Eight-Year-Old Girl Finds Iron Age Sword in Swedish Lake
She’s no King Arthur, but locals are calling Saga Vanecek the “Queen of Sweden.” To that we say, long live Saga!
Back in July, eight-year-old Saga Vanecek was playing in a lake near her family’s summer home in Sweden. She reached into the water and pulled out what she thought was a stick—but quickly realized that it was something far more special.
“Daddy, I found a sword!” she cried, according to Catherine Edwards of the Local Sweden.
Saga’s family subsequently alerted the Jönköpings Läns Museum to the discovery, and experts there have since revealed that the sword may be as much as 1,500 years old, dating back to the Iron Age.
"Indeed an amazing story," Mikael Nordström, head of the museum’s cultural heritage department, exclaimed in an email to Laurel Wamsley of NPR.
Measuring about 33 inches long, the sword is “exceptionally well preserved,” the museum said. It is in such good condition, in fact, that its scabbard of wood and leather has survived to the present day.
The waters at Lake Vidöstern, where Saga found the sword, were low this year, which may have been why she was able to reach the ancient relic. Subsequent searches of the waters turned up a piece of metal jewelry that has been dated between 300 and 400 A.D.
An eight-year-old girl has discovered a pre-Viking-era sword in a Swedish lake, prompting locals to name her the "Queen of Sweden" https://t.co/LSvUE3XnJj pic.twitter.com/ERDpShrktr
— CNN International (@cnni) October 5, 2018
But just how and why these objects ended up in the lake remains unclear. Nordström tells Edwards that experts initially thought there might be graves situated nearby, but that does not appear to be the case. Perhaps, he theorizes, the site was “a place of sacrifice.”
It will take at least a year for conservators to examine the sword, after which point it will be put on display.
“It's cool that it will be in a museum and it might even say 'Saga's sword' and it might be there for thousands of years,” Saga’s father, Andy Vanecek, tells Edwards.

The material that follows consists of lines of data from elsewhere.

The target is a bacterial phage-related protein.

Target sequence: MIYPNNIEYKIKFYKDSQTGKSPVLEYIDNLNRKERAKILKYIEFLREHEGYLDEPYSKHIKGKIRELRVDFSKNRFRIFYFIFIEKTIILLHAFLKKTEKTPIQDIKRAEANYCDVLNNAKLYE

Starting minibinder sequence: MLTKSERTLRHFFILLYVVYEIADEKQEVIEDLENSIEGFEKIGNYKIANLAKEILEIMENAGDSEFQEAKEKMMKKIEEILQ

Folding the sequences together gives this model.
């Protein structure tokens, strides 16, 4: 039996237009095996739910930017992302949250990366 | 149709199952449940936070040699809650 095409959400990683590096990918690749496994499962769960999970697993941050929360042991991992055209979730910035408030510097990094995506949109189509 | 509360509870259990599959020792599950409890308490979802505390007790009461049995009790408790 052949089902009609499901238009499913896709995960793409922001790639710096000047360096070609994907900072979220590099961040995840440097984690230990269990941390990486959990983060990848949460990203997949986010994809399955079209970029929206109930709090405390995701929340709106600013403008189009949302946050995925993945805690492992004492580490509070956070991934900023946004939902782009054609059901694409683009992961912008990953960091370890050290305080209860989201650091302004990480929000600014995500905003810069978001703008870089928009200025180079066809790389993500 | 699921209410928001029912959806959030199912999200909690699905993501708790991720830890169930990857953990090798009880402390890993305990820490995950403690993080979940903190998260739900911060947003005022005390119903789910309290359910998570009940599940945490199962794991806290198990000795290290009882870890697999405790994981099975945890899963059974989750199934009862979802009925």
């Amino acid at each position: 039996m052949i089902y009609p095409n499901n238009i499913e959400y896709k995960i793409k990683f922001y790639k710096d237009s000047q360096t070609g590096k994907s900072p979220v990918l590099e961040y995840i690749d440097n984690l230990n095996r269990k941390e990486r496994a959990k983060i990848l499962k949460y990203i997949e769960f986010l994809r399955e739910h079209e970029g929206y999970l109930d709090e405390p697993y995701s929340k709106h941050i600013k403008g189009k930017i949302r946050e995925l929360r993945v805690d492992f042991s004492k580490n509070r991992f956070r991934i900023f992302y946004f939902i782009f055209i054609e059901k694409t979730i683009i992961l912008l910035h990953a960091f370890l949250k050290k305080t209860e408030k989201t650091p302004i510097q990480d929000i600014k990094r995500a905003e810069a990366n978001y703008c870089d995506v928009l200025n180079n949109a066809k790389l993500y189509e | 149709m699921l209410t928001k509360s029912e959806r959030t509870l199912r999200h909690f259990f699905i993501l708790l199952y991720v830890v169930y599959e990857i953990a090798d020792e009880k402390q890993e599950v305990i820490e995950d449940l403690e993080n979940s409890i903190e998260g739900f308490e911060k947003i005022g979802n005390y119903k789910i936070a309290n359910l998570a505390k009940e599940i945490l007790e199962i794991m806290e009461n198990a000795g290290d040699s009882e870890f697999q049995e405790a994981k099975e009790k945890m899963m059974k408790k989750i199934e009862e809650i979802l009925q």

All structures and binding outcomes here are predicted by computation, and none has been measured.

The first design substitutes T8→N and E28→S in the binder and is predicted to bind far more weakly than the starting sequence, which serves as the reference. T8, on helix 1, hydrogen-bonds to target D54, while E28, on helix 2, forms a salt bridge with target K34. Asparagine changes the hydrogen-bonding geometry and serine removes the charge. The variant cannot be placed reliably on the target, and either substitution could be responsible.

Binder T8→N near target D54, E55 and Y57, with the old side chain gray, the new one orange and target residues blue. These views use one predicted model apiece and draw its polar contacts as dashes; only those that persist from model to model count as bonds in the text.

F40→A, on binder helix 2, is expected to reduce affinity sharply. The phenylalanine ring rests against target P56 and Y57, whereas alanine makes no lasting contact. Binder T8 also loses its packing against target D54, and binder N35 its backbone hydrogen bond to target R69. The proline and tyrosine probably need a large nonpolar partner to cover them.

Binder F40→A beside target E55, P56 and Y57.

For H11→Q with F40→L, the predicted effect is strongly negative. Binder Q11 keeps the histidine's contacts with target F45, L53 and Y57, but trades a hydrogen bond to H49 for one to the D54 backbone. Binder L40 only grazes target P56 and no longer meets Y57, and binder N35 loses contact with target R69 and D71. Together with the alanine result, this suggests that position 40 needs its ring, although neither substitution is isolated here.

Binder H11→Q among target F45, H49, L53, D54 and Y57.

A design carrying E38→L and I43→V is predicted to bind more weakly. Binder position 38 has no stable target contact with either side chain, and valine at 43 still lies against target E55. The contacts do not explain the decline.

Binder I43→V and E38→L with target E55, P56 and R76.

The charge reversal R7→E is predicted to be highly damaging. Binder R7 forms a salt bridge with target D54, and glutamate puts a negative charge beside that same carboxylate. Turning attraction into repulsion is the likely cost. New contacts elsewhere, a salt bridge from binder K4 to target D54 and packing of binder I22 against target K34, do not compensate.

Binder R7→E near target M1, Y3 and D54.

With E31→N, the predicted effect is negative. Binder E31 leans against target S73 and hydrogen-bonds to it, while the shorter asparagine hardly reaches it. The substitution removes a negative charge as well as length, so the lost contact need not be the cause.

Saga and her family were initially asked to keep the discovery a secret, so as to prevent curious bystanders from flocking to the lake and disrupting searches of the area. But with the announcement of the find this week, she was able to reveal the story to her classmates. Her teacher even threw an ice cream party to celebrate.
In spite of her successful, albeit unintentional, foray into archaeology, Saga has other plans in mind for her future career. She tells Edwards that she is more interested in becoming “a doctor, vet, or an actress in Paris.”